Dr. Perlson and his team worked on primary motor neuron and muscle tissue samples grown in silicon microchips to model the human motor unit. They discovered that genetic manipulation of the novel miRNA significantly slowed the neuron degeneration process.
The team subsequently harnessed transgenic ALS mouse models, injecting these with a virus carrying the novel miR126-5p, and found that the mice had recovered significantly. Muscle atrophy, neuromuscular function and ability to walk, all basic features of the disease, showed significant improvement.
“We found that the specific overexpression of miR126-5p was beneficial for both axon degeneration and NMJ disruption in vivo in ALS mice models,” Dr. Perlson said. “We were able to pinpoint the fact that alterations in miR126-5p facilitate motor neuron degeneration.”

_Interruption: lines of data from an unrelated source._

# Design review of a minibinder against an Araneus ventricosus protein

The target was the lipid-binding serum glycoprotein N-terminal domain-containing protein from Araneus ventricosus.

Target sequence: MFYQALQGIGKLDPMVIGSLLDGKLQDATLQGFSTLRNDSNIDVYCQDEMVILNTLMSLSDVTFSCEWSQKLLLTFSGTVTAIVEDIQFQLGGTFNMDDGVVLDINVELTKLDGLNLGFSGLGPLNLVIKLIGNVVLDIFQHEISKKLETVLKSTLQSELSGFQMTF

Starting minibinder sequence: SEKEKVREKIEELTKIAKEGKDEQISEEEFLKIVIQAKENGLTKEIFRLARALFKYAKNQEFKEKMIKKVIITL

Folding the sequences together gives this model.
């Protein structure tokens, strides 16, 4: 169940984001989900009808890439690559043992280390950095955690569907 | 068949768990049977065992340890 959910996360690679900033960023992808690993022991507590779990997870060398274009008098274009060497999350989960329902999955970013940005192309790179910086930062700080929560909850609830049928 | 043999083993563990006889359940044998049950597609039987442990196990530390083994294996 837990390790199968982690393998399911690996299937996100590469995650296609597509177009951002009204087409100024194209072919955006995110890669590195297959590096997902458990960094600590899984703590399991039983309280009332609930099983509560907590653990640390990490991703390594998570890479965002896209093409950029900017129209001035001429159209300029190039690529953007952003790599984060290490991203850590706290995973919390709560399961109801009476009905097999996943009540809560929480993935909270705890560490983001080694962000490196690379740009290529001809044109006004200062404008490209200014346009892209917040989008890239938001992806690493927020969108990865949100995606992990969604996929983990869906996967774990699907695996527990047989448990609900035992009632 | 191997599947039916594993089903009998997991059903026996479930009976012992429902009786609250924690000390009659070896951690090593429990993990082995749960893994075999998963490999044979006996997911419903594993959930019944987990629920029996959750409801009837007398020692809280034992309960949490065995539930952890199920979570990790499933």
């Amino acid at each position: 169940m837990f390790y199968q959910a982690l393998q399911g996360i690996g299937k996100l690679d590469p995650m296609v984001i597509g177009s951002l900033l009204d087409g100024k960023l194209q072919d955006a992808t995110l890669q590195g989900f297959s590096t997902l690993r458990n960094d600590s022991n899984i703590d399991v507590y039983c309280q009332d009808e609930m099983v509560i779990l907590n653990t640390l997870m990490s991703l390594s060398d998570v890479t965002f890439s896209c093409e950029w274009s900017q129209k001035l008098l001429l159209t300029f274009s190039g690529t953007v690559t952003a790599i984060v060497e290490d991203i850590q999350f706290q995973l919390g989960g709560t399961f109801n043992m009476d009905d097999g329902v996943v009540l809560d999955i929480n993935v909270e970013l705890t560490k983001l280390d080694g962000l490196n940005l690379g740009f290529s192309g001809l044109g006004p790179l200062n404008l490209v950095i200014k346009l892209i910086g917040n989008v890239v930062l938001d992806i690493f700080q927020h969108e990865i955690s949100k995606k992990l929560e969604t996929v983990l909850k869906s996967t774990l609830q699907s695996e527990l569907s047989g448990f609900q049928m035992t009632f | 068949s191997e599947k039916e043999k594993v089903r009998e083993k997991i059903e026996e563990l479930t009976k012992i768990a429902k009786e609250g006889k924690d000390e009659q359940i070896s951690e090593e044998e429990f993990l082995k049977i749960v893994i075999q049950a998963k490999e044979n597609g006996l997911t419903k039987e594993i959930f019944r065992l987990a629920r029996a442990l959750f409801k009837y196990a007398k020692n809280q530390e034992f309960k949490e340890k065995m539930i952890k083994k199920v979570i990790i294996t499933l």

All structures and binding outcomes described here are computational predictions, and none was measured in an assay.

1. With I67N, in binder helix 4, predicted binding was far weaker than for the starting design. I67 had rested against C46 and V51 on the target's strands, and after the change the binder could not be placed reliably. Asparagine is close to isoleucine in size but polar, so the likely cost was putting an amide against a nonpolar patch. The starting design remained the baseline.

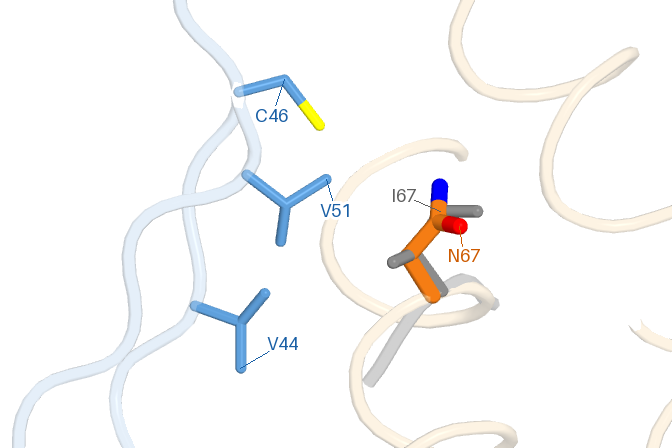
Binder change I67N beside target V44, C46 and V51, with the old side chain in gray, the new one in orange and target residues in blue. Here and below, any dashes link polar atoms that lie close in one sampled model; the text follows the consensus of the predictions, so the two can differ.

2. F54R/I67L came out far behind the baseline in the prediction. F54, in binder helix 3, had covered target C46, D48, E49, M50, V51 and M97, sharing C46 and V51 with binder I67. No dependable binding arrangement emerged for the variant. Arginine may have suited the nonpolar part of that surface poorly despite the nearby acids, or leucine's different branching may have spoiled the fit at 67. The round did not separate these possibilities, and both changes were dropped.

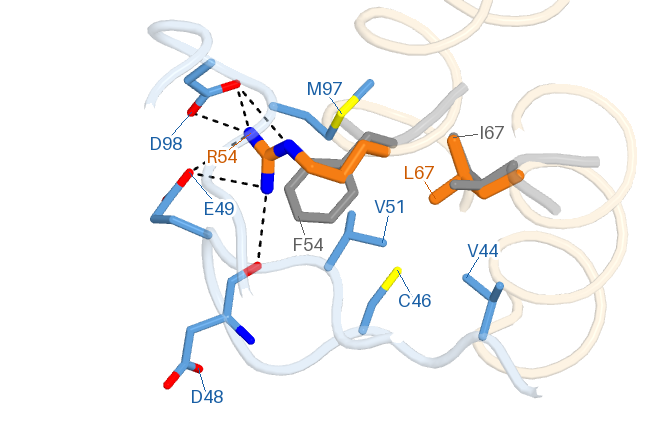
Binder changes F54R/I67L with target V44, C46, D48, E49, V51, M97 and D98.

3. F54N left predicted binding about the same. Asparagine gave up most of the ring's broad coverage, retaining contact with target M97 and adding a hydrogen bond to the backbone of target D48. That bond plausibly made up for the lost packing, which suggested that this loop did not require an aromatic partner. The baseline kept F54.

The team next plans to conduct a comprehensive study involving other, nonmuscular tissues that are damaged by ALS. “We hope that our new knowledge will be used as a base for future drug development for ALS patients,” Dr. Perlson said. “Not only is the specific miR important here; the approach is also extremely important. Sometimes a nonconventional treatment is the right course of treatment.”
The study is published in the Journal of Neuroscience.